As near as I could tell, the candle had been made of purple-colored tallow. Which told me nothing much; purple candles were not uncommon. It had probably been anchored inside the cup-shaped stone to keep it from toppling over and starting the fire before it was intended to.

I was peering at the stone, and it wasn't telling me much, when I heard and then saw the jeep come up. It rattled to a stop behind my car, and a guy about six-four unfolded from behind the wheel and plunked himself down on the road.

He stared over at me for a couple of seconds, shading his eyes against the sun; then he yelled, "Hey! You there! What do you think you're doing?"

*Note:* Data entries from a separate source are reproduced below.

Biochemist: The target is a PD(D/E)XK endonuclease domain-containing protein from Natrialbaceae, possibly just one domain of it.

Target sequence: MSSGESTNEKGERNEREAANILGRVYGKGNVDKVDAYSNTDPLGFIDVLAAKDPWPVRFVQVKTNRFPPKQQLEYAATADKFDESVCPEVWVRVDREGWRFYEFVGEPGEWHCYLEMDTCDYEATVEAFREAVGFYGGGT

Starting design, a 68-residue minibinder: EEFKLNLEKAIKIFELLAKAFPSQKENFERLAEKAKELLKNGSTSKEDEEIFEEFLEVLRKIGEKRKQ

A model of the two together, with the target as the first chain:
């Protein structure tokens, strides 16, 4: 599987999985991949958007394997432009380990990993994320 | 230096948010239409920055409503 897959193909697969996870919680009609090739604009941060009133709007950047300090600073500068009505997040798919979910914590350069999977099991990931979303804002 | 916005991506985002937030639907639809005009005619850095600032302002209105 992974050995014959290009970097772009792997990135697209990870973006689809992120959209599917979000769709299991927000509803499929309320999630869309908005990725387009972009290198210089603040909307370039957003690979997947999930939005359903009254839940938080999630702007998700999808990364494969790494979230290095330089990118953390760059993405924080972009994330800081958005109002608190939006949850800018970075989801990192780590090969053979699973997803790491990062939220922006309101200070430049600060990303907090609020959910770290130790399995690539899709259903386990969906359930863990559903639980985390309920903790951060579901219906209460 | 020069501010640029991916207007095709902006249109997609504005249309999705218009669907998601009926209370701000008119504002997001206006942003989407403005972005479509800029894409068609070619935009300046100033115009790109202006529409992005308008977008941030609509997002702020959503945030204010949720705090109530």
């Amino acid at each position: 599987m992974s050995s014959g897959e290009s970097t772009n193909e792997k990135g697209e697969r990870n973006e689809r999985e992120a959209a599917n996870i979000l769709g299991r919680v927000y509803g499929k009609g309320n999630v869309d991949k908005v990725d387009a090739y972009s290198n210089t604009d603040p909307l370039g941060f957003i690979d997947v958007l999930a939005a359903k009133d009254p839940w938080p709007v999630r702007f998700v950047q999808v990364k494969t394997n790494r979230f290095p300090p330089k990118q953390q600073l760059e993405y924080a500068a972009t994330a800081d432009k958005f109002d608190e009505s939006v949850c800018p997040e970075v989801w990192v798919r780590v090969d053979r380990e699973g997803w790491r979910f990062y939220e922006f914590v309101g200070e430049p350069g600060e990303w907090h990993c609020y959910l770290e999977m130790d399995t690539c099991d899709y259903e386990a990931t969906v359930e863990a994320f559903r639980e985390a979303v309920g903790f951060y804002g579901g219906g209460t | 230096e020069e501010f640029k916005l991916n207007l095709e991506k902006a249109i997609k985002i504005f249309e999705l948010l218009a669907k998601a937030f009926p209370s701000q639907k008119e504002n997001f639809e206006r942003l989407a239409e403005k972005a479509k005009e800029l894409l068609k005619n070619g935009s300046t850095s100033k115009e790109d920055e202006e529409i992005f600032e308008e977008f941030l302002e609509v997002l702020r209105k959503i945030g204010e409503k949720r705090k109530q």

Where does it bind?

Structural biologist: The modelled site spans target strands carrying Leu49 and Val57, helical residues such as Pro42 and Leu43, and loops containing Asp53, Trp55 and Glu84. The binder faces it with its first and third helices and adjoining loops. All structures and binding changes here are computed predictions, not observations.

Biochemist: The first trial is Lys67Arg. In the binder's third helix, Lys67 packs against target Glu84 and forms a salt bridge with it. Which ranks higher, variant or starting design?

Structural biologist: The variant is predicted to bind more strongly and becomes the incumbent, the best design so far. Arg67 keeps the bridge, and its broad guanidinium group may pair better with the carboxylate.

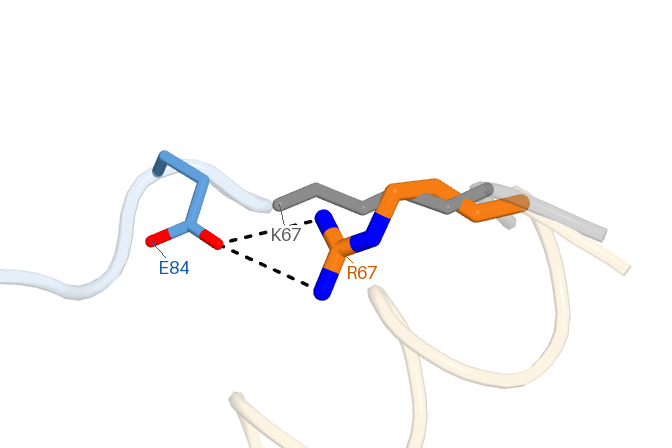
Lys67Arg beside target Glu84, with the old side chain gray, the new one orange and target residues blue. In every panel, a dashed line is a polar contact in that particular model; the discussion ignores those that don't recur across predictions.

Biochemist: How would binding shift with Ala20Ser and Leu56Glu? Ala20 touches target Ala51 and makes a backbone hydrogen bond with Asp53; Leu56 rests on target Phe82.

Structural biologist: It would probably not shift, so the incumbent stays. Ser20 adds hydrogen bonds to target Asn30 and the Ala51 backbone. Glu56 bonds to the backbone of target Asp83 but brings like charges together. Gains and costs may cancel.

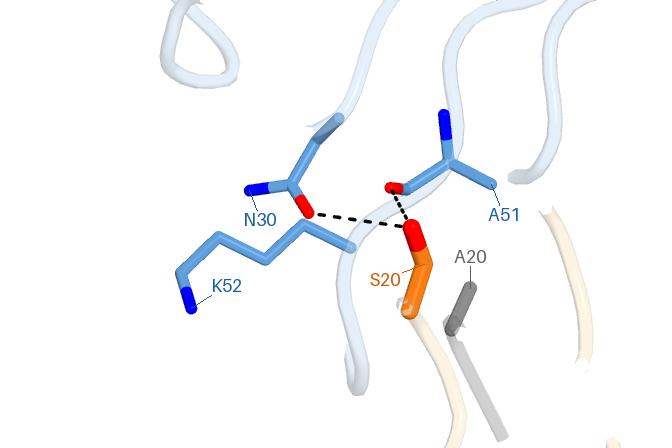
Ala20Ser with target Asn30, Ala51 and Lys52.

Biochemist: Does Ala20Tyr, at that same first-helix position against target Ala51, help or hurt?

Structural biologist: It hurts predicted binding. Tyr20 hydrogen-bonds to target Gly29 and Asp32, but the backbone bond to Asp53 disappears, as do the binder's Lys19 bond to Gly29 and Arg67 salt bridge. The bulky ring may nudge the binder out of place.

I saw no point in yelling back at him. Instead I put the stone into my trench coat pocket, swatted some of the soot off my hands, and then made my way through the rubble and across to where the guy stood alongside his jeep. He was in his forties, beanpole thin, with a shock of fiery red hair and a belligerent expression. Behind him in the jeep I could see a folded easel, a couple of blank three-foot-square canvases, and a box that would probably contain oil paints.

When I stopped in front of him he scowled down at me and said, "What's the idea of messing around in that debris? You a scavenger or something?"

"No," I said, "I'm a detective."

"A what?"

"A detective." I told him who I was and where I was from and that I had been hired to investigate the death of Allan Randall.

He didn't like hearing it. His expression got even more belligerent; his eyes were flat and shiny-black, like pieces of onyx. "Who hired you? Those Munroe bastards?"

"No. The insurance company that carries the policy on Randall's life."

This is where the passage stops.